Artificial intelligence offers significant opportunities to advance the study of Bacillus-medicinal plant interactions. It enables the collection and analysis of large datasets on plant-microbe relationships through crowd-sourcing and remote sensing, complementing lab results and revealing ecosystem-level factors affecting plant health and pathogen resistance. Remote sensing coupled with AI allows real-time monitoring of medicinal plant health and growth, helping maintain optimal conditions for Bacillus species^[94]. Looking ahead, three key AI-driven innovations will be essential: (1) Environment-specific strain design: reinforcement learning agents, using soil multi-omics and climate data, will suggest targeted gene edits or promoter swaps to customize Bacillus genomes. (2) Optimized microbial communities: graph neural networks will analyze interaction scores, metabolite complementarity, and niche overlap to create three- to five-member Bacillus consortia with > 90% rhizosphere persistence and enhanced secondary metabolite production. (3) Soil-ecosystem prediction: digital twin models integrating metagenomic data and geospatial factors will predict the long-term effects of introduced Bacillus strains on microbiota diversity, antibiotic resistance gene flow, and soil health, providing regulators with quantitative risk assessments before field deployment. This forecasting enables better optimization of Bacillus and medicinal plant interactions to maximize therapeutic benefits. AI models that incorporate climate, plant, and microbial genomics data can forecast which bacterial and plant combinations yield the greatest medicinal advantages, guiding cultivation strategies^[95].

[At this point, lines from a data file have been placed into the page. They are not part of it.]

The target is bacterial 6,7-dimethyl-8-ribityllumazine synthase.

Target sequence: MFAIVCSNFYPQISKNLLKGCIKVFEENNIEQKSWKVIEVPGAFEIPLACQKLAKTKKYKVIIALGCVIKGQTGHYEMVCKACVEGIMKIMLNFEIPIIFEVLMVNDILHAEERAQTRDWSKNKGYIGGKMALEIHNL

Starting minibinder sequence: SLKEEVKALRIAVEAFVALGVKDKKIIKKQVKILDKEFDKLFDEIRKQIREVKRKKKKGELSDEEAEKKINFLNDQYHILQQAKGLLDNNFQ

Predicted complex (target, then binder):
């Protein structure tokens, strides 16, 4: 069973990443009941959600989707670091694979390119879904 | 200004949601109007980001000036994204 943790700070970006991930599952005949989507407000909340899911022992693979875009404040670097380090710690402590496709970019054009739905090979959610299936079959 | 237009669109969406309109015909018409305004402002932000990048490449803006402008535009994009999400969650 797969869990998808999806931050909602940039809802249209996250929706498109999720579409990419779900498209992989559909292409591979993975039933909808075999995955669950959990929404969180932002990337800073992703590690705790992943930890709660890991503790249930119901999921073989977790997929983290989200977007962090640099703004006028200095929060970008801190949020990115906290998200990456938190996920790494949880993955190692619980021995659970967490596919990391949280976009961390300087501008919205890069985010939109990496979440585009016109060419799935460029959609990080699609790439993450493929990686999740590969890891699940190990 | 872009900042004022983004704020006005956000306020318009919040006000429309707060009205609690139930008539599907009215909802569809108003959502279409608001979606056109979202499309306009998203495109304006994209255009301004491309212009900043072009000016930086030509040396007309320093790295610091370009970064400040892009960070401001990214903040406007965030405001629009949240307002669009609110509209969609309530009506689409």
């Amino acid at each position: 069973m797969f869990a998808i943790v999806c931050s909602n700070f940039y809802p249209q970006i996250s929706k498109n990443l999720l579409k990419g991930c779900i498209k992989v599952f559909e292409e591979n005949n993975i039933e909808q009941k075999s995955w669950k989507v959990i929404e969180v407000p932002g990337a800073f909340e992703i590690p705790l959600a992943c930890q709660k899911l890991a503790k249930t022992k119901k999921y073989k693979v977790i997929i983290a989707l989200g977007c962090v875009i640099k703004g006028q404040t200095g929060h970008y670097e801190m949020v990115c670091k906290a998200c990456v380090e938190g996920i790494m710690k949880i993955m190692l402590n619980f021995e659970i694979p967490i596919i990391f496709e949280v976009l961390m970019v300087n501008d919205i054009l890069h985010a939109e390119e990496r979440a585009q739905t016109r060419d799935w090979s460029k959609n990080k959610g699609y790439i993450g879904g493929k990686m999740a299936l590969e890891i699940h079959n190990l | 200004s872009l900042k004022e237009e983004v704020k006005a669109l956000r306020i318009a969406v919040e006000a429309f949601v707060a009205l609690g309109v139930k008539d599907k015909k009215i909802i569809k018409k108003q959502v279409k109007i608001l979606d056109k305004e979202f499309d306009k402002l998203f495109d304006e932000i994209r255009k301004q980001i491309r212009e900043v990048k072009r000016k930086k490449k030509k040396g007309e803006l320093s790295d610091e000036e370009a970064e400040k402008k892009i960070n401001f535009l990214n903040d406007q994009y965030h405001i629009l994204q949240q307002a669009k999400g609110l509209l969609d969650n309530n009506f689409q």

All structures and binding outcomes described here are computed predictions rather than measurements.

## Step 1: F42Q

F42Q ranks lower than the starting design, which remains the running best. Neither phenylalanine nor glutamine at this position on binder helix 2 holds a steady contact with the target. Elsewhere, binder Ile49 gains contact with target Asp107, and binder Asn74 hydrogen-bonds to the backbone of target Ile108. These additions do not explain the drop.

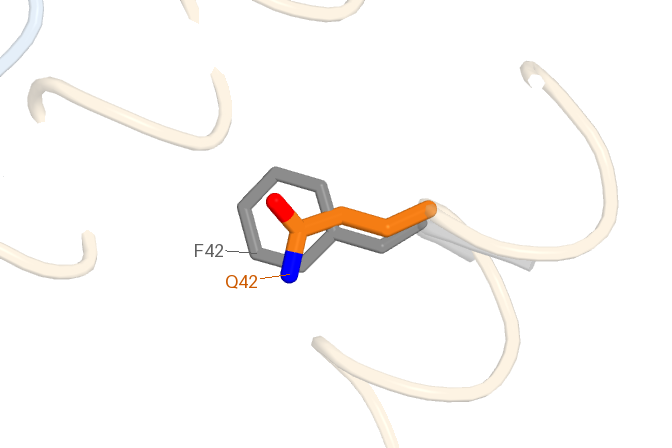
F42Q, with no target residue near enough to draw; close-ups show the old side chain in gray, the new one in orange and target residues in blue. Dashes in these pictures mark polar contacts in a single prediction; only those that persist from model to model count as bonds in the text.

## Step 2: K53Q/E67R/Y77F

Bacillus spp. plays a versatile role in supporting medicinal plant growth through its various biochemical and ecological activities. They can improve plant nutrition, promote growth and metabolite synthesis, and defend against pathogens, offering a sustainable approach to medicinal plant cultivation that balances yield, quality, and environmental responsibility. This highlights their importance in modern agriculture. To realize this potential, a shift is needed from traditional inoculation methods to precise, system-level strategies supported by strong ecological and regulatory measures. Ongoing research on the molecular interactions between Bacillus and medicinal plants will reveal how these microbes can be better utilized to boost plant resilience and increase bioactive compound production. As research advances, identifying more Bacillus strains and understanding their genomes will aid in developing effective bioinoculants for sustainable medicinal plant farming. Importantly, integrating artificial intelligence offers the predictive power and speed necessary to match specific Bacillus strains or synthetic communities to particular crops, climates, and soils, while also evaluating their long-term impact on soil health. This review provides a broad overview and a basis for future research into how Bacillus strains can improve plant growth and specialized metabolite production. Future studies are expected to deepen the understanding of these beneficial interactions, fostering innovative agricultural practices focused on plant health and medicinal product yield.